Он сделал знак рукой. Двое слуг, явно потрясенные происходящим, поспешно принесли табуретку. Ардмор сел. Взгляд его упал на шахматный столик. Принц заметил это и спросил:
– Ты играешь в эту мудрую игру?
– Так себе, повелитель.
– Как бы ты решил эту задачу?
Ардмор встал моментально и под внимательным взглядом принца подошел к шахматной доске. Придворные застыли в ожидании, безмолвные, как шахматные фигуры. Несколько мгновений Ардмор изучал позицию, затем сказал:
– Я бы пошел этой пешкой – вот так.
– Да? Весьма неожиданный ход.
– Но он необходим. После него следует мат в три хода, – впрочем, повелитель и сам это видит наверняка.

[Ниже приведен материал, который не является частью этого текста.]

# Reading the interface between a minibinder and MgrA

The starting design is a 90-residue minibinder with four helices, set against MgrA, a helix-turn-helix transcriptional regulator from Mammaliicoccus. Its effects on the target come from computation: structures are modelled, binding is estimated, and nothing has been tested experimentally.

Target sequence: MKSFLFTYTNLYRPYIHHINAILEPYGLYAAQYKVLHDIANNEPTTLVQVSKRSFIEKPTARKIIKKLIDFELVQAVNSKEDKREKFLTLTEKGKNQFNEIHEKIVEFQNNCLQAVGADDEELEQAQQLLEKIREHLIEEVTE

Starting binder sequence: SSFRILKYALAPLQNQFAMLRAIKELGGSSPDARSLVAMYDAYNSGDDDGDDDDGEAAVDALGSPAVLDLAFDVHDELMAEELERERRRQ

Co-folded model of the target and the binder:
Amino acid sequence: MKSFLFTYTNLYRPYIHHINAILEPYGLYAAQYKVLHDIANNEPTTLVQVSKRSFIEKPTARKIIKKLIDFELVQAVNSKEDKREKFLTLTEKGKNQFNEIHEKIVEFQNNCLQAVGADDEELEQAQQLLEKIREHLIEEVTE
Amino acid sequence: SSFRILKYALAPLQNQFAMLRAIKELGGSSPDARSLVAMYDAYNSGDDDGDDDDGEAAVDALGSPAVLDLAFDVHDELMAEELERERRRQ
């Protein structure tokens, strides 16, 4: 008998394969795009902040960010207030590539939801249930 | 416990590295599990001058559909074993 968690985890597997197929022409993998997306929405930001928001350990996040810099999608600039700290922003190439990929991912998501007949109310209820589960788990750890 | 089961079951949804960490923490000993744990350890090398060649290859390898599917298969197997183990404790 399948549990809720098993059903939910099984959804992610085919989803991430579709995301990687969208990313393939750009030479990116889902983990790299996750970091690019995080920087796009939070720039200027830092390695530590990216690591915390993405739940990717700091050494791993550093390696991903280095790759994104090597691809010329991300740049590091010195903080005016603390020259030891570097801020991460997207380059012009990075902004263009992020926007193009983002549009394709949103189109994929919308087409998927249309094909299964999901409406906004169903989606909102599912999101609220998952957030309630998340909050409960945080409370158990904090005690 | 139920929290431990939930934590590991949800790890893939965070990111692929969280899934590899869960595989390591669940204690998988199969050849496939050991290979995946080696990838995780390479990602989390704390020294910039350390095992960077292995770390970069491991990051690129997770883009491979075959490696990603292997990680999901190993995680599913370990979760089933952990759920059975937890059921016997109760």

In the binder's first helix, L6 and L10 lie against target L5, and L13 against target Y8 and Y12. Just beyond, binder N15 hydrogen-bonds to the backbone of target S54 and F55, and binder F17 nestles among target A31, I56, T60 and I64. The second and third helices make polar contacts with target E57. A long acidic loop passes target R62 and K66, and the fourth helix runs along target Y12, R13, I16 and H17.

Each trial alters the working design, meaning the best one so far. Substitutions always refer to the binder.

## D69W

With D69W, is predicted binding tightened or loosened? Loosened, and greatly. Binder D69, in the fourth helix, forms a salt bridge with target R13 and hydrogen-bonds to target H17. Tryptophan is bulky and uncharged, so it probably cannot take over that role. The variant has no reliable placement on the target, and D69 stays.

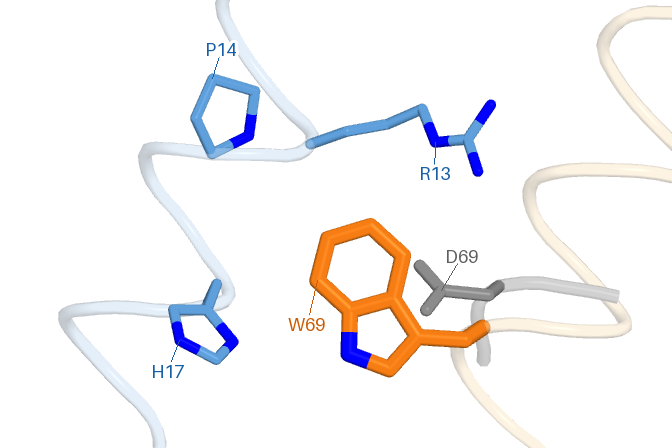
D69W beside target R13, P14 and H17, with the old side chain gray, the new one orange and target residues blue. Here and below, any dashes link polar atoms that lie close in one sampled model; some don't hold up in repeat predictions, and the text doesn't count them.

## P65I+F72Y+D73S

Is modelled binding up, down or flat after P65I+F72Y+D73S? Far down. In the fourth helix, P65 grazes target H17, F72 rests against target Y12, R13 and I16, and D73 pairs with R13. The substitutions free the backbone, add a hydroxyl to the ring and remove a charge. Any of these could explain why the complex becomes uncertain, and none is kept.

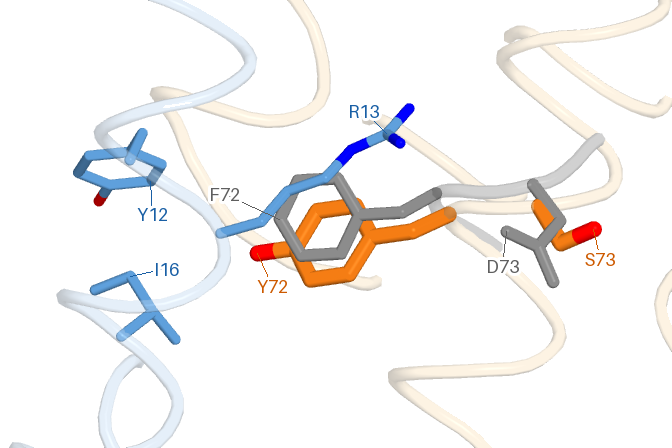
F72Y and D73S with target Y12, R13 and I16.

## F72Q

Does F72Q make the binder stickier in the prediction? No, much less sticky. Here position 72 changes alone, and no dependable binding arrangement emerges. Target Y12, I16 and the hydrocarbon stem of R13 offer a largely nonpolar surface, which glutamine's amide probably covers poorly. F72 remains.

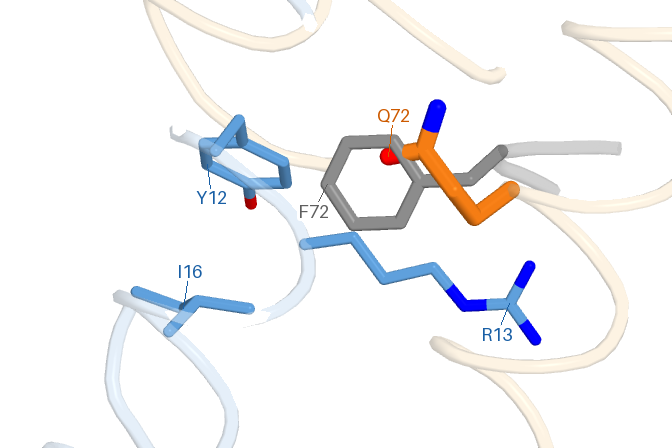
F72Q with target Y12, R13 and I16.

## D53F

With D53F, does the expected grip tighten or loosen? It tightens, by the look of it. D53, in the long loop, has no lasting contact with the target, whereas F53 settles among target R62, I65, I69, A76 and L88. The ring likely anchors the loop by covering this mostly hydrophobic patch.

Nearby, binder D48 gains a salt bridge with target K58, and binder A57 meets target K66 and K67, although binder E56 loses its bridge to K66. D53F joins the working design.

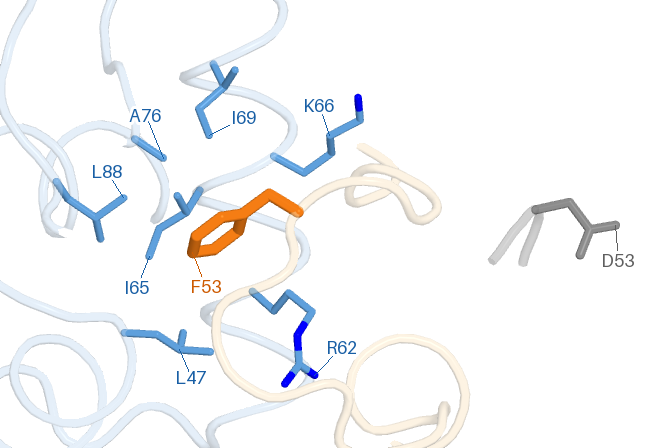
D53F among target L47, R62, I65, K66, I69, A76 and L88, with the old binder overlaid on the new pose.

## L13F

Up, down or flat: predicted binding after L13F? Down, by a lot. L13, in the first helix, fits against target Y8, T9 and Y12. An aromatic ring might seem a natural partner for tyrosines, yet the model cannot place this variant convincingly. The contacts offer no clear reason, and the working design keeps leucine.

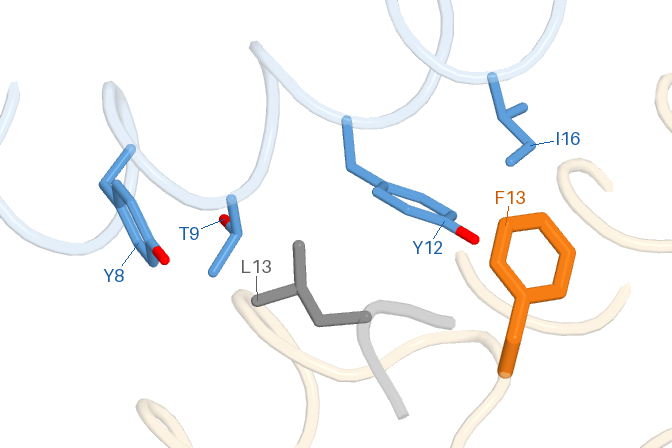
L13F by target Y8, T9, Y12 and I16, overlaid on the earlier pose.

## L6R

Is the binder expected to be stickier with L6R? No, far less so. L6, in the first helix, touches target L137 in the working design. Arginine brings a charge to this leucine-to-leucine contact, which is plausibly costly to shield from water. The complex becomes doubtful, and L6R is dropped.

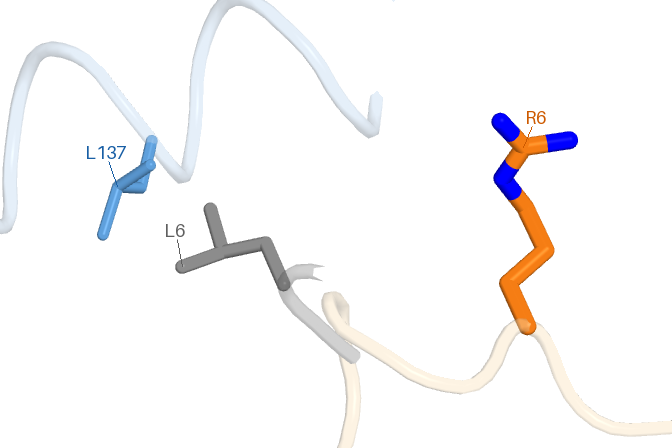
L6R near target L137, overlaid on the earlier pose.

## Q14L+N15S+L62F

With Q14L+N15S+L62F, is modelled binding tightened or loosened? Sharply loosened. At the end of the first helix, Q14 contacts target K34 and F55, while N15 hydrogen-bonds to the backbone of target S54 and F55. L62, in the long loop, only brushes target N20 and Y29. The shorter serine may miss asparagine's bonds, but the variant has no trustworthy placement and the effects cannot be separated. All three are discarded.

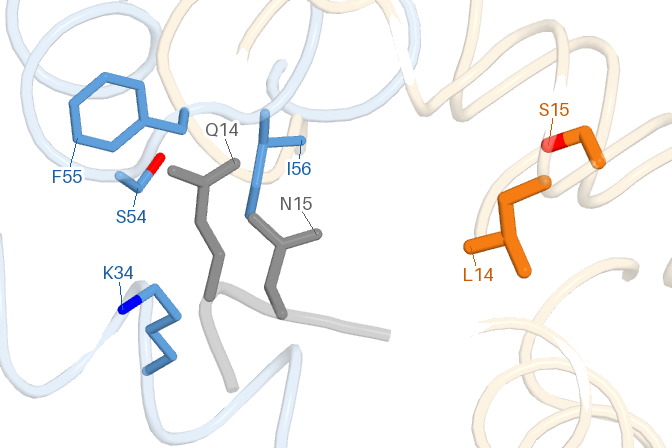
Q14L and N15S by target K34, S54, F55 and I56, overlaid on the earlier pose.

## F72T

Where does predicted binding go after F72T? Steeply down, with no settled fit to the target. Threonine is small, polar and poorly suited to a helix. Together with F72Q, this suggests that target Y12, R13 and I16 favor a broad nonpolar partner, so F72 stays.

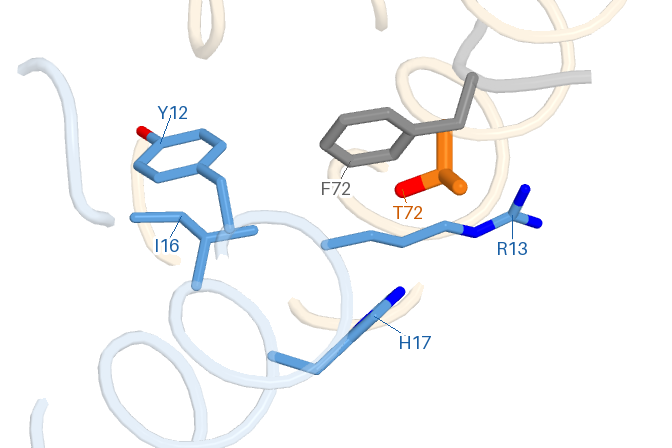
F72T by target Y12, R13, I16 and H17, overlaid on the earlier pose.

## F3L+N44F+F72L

– Конечно. Да, это так. Но я пригласил тебя сюда не для игры, – добавил он, отводя взгляд от доски. – Мы должны поговорить о другом. Я с сожалением узнал, что поступают жалобы на твоих последователей.

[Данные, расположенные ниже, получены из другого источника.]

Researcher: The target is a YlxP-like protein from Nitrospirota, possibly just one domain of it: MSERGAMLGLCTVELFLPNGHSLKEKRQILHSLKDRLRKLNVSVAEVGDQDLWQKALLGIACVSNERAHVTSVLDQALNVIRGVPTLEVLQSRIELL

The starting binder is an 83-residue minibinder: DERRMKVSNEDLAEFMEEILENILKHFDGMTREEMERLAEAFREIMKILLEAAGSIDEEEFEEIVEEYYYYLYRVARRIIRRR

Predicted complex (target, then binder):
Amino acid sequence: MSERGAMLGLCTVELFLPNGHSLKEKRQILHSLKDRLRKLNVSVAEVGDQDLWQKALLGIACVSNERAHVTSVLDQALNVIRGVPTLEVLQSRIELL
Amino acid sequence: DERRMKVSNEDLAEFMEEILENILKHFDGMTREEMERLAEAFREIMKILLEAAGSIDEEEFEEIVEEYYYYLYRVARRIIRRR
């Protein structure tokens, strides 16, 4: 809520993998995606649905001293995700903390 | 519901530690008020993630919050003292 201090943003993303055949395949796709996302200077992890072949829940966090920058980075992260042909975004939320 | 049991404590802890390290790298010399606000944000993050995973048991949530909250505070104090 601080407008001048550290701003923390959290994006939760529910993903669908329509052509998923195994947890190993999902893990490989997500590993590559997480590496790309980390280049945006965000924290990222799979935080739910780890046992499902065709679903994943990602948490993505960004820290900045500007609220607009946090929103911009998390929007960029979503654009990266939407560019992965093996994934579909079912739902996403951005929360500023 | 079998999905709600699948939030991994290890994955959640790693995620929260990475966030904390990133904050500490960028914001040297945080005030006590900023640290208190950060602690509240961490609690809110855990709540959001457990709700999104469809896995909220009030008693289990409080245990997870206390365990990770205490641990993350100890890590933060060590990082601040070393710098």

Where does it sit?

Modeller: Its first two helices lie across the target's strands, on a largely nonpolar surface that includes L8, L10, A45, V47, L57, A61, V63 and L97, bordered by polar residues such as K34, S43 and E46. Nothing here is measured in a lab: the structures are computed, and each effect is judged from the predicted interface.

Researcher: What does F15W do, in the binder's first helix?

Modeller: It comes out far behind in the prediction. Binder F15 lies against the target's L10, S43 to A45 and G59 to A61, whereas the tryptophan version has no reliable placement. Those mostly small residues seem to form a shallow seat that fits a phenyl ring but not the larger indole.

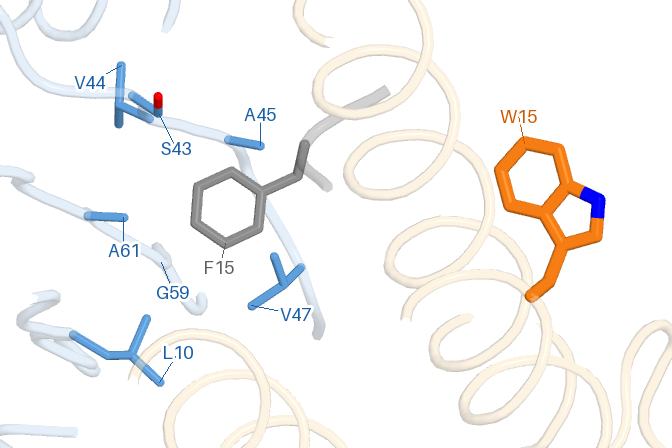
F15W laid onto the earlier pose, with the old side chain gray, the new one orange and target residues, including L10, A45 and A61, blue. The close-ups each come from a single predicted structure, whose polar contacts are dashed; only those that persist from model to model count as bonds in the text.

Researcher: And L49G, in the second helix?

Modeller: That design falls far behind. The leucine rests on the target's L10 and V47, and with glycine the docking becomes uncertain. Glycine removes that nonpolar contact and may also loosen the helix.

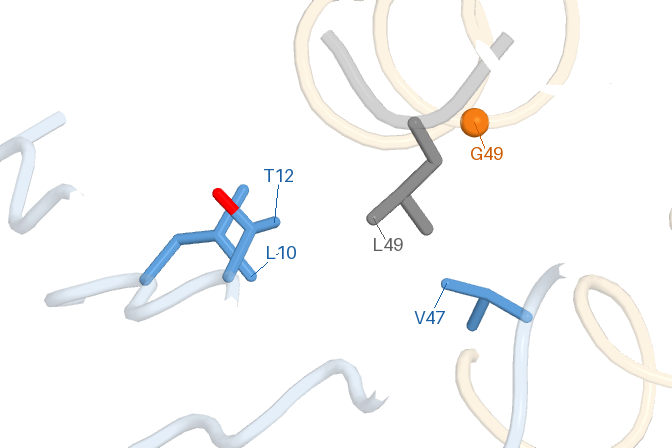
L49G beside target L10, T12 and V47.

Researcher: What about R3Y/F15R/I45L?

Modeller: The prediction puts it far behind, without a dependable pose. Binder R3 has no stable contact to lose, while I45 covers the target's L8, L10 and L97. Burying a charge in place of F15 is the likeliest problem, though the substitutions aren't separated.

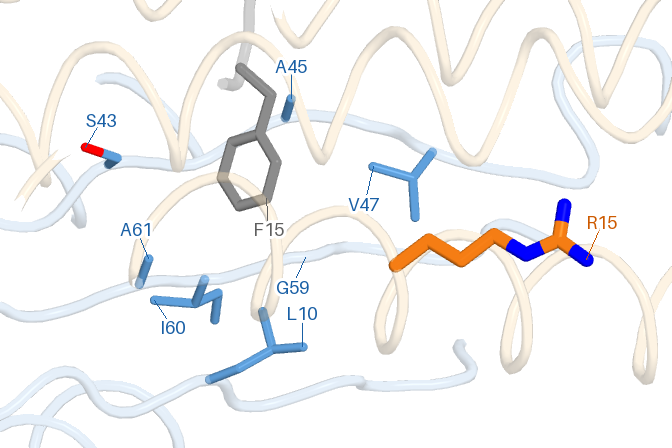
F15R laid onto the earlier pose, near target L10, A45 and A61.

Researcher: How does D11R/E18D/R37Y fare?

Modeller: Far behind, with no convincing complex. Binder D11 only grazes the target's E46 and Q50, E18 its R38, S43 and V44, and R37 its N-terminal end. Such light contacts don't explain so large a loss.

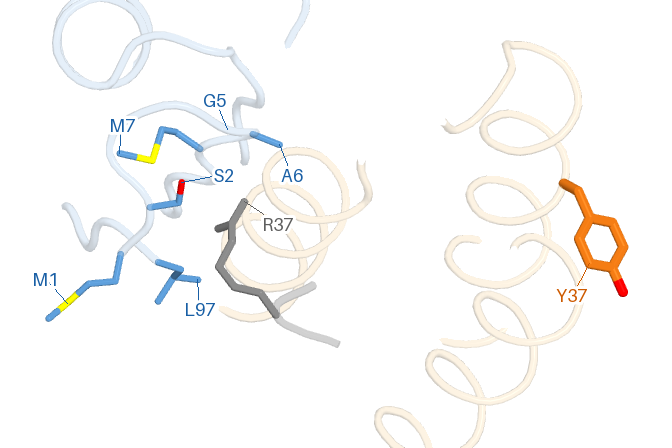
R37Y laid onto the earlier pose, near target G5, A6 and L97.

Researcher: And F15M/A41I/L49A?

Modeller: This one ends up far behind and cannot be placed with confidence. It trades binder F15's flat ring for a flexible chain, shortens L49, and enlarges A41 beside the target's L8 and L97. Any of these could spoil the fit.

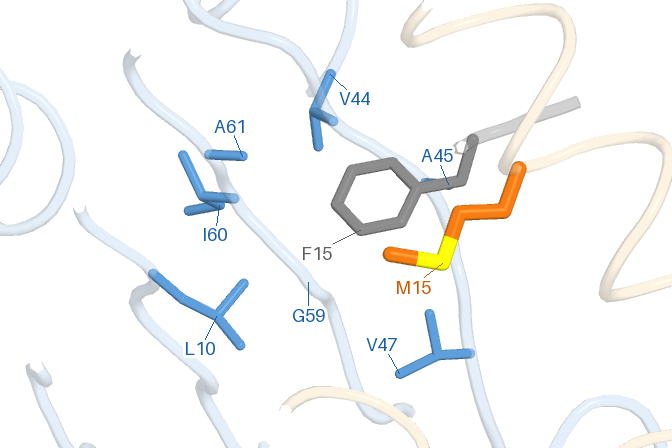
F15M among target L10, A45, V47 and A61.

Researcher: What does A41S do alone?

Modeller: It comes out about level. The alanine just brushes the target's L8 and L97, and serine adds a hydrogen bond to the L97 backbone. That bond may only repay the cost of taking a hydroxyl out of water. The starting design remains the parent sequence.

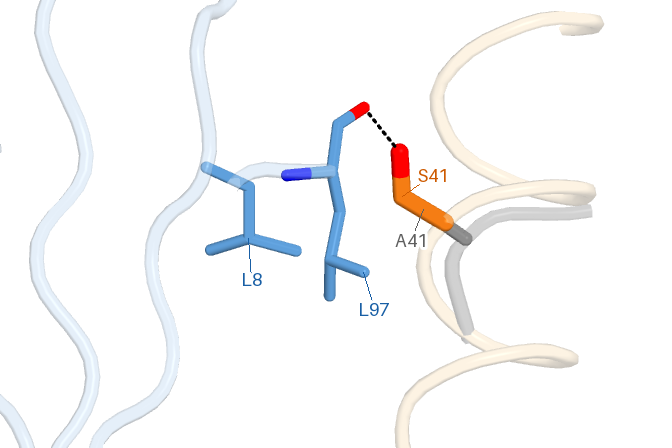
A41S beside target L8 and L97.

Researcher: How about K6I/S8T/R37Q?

– Что огорчает повелителя, огорчает и меня. Может ли твой слуга спросить, в чем провинились его чада?
Принц еще раз взглянул на шахматы, потом поднял палец, и один из слуг опустился перед ним на колени, подставив ему доску для письма. Принц обмакнул кисточку в тушь, быстро написал несколько иероглифов и запечатал бумагу перстнем. Слуга, кланяясь, отступил и передал послание другому, который поспешно вышел.